» **What you will do**:
Everything in the records below is to be reproduced exactly, apart from the images.

» **Data supplied**:
---------------

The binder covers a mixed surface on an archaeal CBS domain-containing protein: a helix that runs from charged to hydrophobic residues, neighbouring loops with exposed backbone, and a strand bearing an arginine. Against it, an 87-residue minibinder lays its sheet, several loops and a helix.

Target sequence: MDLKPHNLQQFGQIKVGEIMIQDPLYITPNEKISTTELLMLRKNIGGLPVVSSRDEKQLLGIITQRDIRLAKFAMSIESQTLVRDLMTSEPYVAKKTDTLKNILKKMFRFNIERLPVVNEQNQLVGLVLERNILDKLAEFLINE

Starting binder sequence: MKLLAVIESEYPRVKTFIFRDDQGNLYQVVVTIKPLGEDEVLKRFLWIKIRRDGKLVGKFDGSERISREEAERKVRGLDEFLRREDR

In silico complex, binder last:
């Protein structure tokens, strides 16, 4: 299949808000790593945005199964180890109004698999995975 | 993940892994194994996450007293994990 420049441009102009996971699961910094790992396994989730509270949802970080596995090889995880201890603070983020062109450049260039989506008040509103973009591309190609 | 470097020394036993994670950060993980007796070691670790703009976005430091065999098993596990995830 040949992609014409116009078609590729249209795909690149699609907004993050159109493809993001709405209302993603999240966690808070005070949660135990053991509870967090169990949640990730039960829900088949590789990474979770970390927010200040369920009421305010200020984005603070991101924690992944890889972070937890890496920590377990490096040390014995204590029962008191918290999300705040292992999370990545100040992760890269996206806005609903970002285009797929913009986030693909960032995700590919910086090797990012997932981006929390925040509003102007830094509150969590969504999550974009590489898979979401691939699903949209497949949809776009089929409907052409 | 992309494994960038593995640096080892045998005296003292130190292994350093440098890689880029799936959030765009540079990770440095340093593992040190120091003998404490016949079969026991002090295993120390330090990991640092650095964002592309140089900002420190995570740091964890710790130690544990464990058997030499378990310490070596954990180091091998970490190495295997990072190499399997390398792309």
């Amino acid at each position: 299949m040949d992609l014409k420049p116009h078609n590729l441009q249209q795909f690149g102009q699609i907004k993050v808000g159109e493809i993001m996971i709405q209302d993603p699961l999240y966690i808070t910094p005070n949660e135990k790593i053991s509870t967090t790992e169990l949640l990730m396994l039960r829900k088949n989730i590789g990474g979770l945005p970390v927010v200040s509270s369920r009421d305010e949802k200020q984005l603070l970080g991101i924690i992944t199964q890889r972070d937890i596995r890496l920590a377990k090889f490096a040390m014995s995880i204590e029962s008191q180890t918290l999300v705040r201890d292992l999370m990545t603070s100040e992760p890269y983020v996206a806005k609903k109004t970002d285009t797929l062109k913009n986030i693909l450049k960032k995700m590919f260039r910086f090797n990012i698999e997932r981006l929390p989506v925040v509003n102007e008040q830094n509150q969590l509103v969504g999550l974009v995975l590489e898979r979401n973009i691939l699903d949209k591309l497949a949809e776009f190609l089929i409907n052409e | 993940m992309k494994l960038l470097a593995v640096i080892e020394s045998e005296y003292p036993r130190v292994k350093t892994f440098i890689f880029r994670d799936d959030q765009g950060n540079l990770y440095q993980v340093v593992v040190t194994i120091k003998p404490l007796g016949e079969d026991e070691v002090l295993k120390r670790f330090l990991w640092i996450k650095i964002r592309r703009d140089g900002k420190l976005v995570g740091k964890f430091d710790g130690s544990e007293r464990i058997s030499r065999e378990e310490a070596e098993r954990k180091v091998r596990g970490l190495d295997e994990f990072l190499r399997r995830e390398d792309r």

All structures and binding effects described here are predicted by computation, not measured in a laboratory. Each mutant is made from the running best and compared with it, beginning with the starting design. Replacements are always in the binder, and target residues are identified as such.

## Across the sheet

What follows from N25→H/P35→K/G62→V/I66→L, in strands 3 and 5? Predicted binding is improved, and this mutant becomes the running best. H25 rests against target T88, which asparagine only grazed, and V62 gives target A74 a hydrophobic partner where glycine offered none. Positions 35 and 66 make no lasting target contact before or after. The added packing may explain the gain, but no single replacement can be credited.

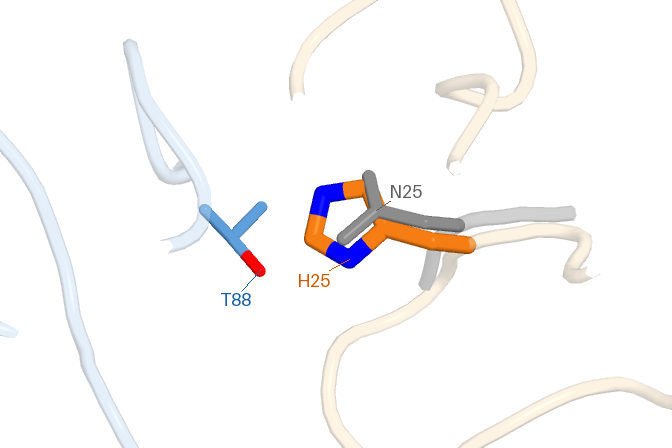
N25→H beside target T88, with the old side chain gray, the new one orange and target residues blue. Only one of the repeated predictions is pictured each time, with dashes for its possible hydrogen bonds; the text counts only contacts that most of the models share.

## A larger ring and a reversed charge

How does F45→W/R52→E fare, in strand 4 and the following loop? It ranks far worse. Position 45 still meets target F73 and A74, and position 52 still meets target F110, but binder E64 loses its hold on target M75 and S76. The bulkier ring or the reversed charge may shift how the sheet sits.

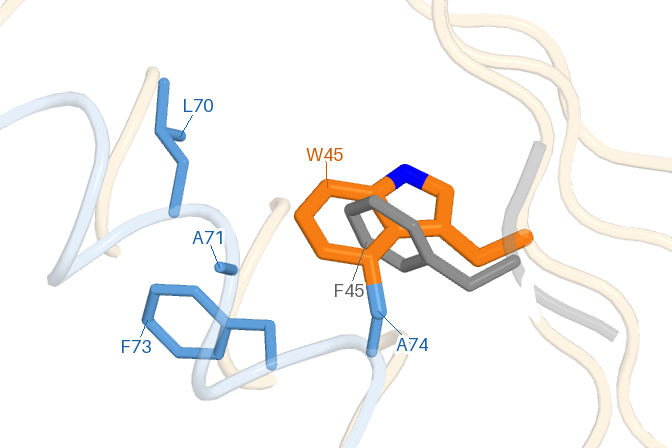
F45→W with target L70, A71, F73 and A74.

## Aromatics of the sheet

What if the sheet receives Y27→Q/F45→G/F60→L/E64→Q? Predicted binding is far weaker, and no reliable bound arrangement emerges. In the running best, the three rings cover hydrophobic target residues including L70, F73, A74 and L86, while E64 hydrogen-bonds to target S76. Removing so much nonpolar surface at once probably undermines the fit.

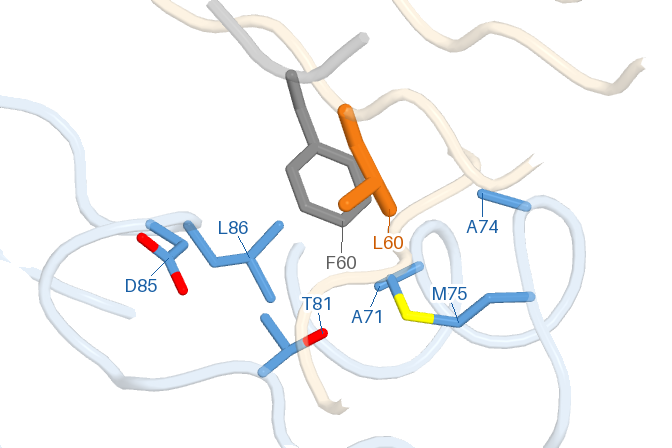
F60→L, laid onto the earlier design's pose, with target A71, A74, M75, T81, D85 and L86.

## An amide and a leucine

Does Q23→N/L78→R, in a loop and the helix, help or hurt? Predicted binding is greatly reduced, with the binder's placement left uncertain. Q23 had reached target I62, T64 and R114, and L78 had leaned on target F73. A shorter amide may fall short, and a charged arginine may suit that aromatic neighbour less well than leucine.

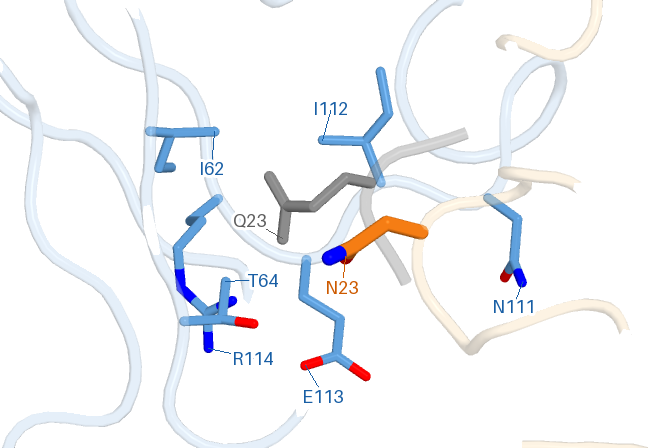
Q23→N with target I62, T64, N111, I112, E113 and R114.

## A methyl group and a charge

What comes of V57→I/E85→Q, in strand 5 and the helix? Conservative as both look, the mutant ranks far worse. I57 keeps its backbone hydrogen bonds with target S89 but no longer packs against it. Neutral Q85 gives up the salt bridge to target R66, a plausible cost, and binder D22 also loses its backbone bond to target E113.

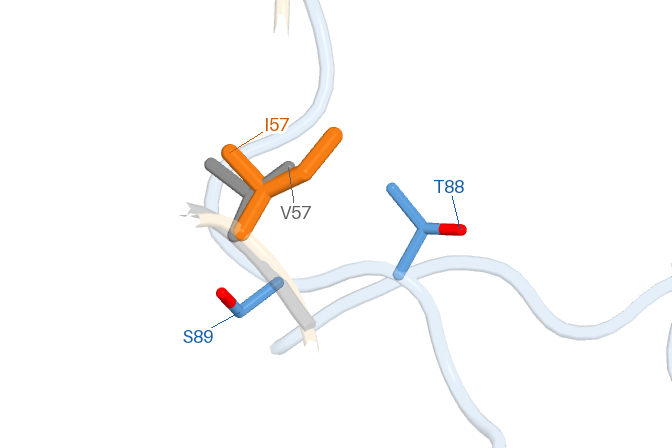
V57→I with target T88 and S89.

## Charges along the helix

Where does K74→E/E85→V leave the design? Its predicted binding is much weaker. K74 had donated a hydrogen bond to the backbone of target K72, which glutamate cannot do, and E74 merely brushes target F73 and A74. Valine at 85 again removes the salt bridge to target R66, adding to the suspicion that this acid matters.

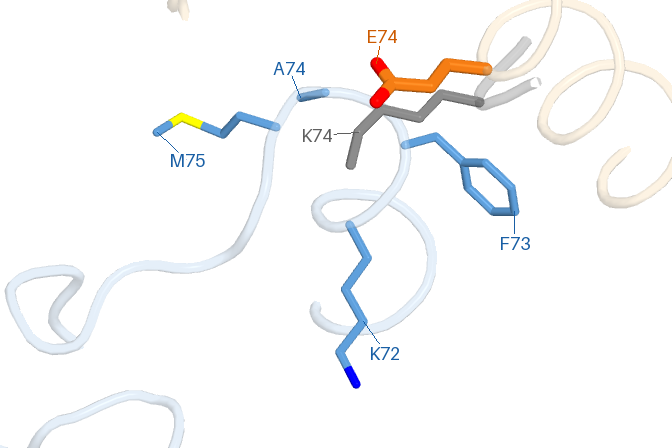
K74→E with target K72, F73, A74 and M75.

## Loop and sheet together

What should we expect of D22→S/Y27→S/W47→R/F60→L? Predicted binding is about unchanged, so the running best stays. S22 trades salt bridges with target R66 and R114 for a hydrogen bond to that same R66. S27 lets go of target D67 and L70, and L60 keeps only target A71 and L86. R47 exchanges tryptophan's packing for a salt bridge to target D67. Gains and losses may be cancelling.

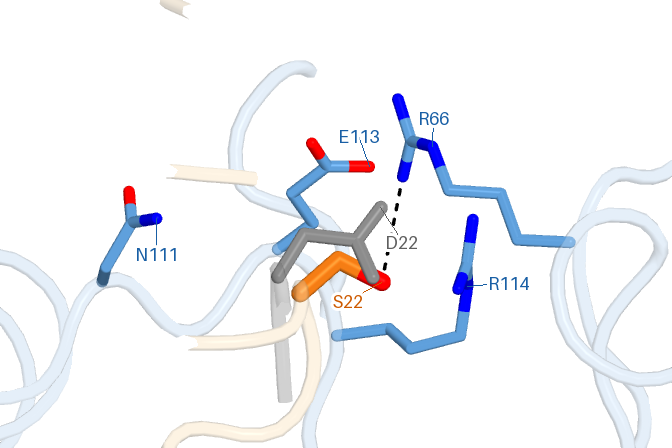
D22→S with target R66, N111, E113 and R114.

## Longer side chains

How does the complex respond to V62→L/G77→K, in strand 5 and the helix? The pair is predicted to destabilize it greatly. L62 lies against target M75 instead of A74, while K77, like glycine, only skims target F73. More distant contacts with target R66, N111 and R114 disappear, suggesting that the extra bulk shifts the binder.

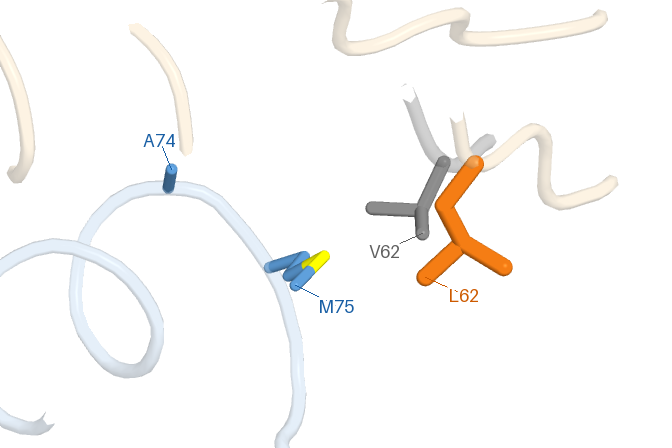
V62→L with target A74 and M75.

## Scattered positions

---------------

» **Expected answer**:
The binder covers a mixed surface on an archaeal CBS domain-containing protein: a helix that runs from charged to hydrophobic residues, neighbouring loops with exposed backbone, and a strand bearing an arginine. Against it, an 87-residue minibinder lays its sheet, several loops and a helix.

Target sequence: MDLKPHNLQQFGQIKVGEIMIQDPLYITPNEKISTTELLMLRKNIGGLPVVSSRDEKQLLGIITQRDIRLAKFAMSIESQTLVRDLMTSEPYVAKKTDTLKNILKKMFRFNIERLPVVNEQNQLVGLVLERNILDKLAEFLINE

Starting binder sequence: MKLLAVIESEYPRVKTFIFRDDQGNLYQVVVTIKPLGEDEVLKRFLWIKIRRDGKLVGKFDGSERISREEAERKVRGLDEFLRREDR

In silico complex, binder last:
């Protein structure tokens, strides 16, 4: 299949808000790593945005199964180890109004698999995975 | 993940892994194994996450007293994990 420049441009102009996971699961910094790992396994989730509270949802970080596995090889995880201890603070983020062109450049260039989506008040509103973009591309190609 | 470097020394036993994670950060993980007796070691670790703009976005430091065999098993596990995830 040949992609014409116009078609590729249209795909690149699609907004993050159109493809993001709405209302993603999240966690808070005070949660135990053991509870967090169990949640990730039960829900088949590789990474979770970390927010200040369920009421305010200020984005603070991101924690992944890889972070937890890496920590377990490096040390014995204590029962008191918290999300705040292992999370990545100040992760890269996206806005609903970002285009797929913009986030693909960032995700590919910086090797990012997932981006929390925040509003102007830094509150969590969504999550974009590489898979979401691939699903949209497949949809776009089929409907052409 | 992309494994960038593995640096080892045998005296003292130190292994350093440098890689880029799936959030765009540079990770440095340093593992040190120091003998404490016949079969026991002090295993120390330090990991640092650095964002592309140089900002420190995570740091964890710790130690544990464990058997030499378990310490070596954990180091091998970490190495295997990072190499399997390398792309």
């Amino acid at each position: 299949m040949d992609l014409k420049p116009h078609n590729l441009q249209q795909f690149g102009q699609i907004k993050v808000g159109e493809i993001m996971i709405q209302d993603p699961l999240y966690i808070t910094p005070n949660e135990k790593i053991s509870t967090t790992e169990l949640l990730m396994l039960r829900k088949n989730i590789g990474g979770l945005p970390v927010v200040s509270s369920r009421d305010e949802k200020q984005l603070l970080g991101i924690i992944t199964q890889r972070d937890i596995r890496l920590a377990k090889f490096a040390m014995s995880i204590e029962s008191q180890t918290l999300v705040r201890d292992l999370m990545t603070s100040e992760p890269y983020v996206a806005k609903k109004t970002d285009t797929l062109k913009n986030i693909l450049k960032k995700m590919f260039r910086f090797n990012i698999e997932r981006l929390p989506v925040v509003n102007e008040q830094n509150q969590l509103v969504g999550l974009v995975l590489e898979r979401n973009i691939l699903d949209k591309l497949a949809e776009f190609l089929i409907n052409e | 993940m992309k494994l960038l470097a593995v640096i080892e020394s045998e005296y003292p036993r130190v292994k350093t892994f440098i890689f880029r994670d799936d959030q765009g950060n540079l990770y440095q993980v340093v593992v040190t194994i120091k003998p404490l007796g016949e079969d026991e070691v002090l295993k120390r670790f330090l990991w640092i996450k650095i964002r592309r703009d140089g900002k420190l976005v995570g740091k964890f430091d710790g130690s544990e007293r464990i058997s030499r065999e378990e310490a070596e098993r954990k180091v091998r596990g970490l190495d295997e994990f990072l190499r399997r995830e390398d792309r």

All structures and binding effects described here are predicted by computation, not measured in a laboratory. Each mutant is made from the running best and compared with it, beginning with the starting design. Replacements are always in the binder, and target residues are identified as such.

## Across the sheet

What follows from N25→H/P35→K/G62→V/I66→L, in strands 3 and 5? Predicted binding is improved, and this mutant becomes the running best. H25 rests against target T88, which asparagine only grazed, and V62 gives target A74 a hydrophobic partner where glycine offered none. Positions 35 and 66 make no lasting target contact before or after. The added packing may explain the gain, but no single replacement can be credited.

N25→H beside target T88, with the old side chain gray, the new one orange and target residues blue. Only one of the repeated predictions is pictured each time, with dashes for its possible hydrogen bonds; the text counts only contacts that most of the models share.

## A larger ring and a reversed charge

How does F45→W/R52→E fare, in strand 4 and the following loop? It ranks far worse. Position 45 still meets target F73 and A74, and position 52 still meets target F110, but binder E64 loses its hold on target M75 and S76. The bulkier ring or the reversed charge may shift how the sheet sits.

F45→W with target L70, A71, F73 and A74.

## Aromatics of the sheet

What if the sheet receives Y27→Q/F45→G/F60→L/E64→Q? Predicted binding is far weaker, and no reliable bound arrangement emerges. In the running best, the three rings cover hydrophobic target residues including L70, F73, A74 and L86, while E64 hydrogen-bonds to target S76. Removing so much nonpolar surface at once probably undermines the fit.

F60→L, laid onto the earlier design's pose, with target A71, A74, M75, T81, D85 and L86.

## An amide and a leucine

Does Q23→N/L78→R, in a loop and the helix, help or hurt? Predicted binding is greatly reduced, with the binder's placement left uncertain. Q23 had reached target I62, T64 and R114, and L78 had leaned on target F73. A shorter amide may fall short, and a charged arginine may suit that aromatic neighbour less well than leucine.

Q23→N with target I62, T64, N111, I112, E113 and R114.

## A methyl group and a charge

What comes of V57→I/E85→Q, in strand 5 and the helix? Conservative as both look, the mutant ranks far worse. I57 keeps its backbone hydrogen bonds with target S89 but no longer packs against it. Neutral Q85 gives up the salt bridge to target R66, a plausible cost, and binder D22 also loses its backbone bond to target E113.

V57→I with target T88 and S89.

## Charges along the helix

Where does K74→E/E85→V leave the design? Its predicted binding is much weaker. K74 had donated a hydrogen bond to the backbone of target K72, which glutamate cannot do, and E74 merely brushes target F73 and A74. Valine at 85 again removes the salt bridge to target R66, adding to the suspicion that this acid matters.

K74→E with target K72, F73, A74 and M75.

## Loop and sheet together

What should we expect of D22→S/Y27→S/W47→R/F60→L? Predicted binding is about unchanged, so the running best stays. S22 trades salt bridges with target R66 and R114 for a hydrogen bond to that same R66. S27 lets go of target D67 and L70, and L60 keeps only target A71 and L86. R47 exchanges tryptophan's packing for a salt bridge to target D67. Gains and losses may be cancelling.

D22→S with target R66, N111, E113 and R114.

## Longer side chains

How does the complex respond to V62→L/G77→K, in strand 5 and the helix? The pair is predicted to destabilize it greatly. L62 lies against target M75 instead of A74, while K77, like glycine, only skims target F73. More distant contacts with target R66, N111 and R114 disappear, suggesting that the extra bulk shifts the binder.

V62→L with target A74 and M75.

## Scattered positions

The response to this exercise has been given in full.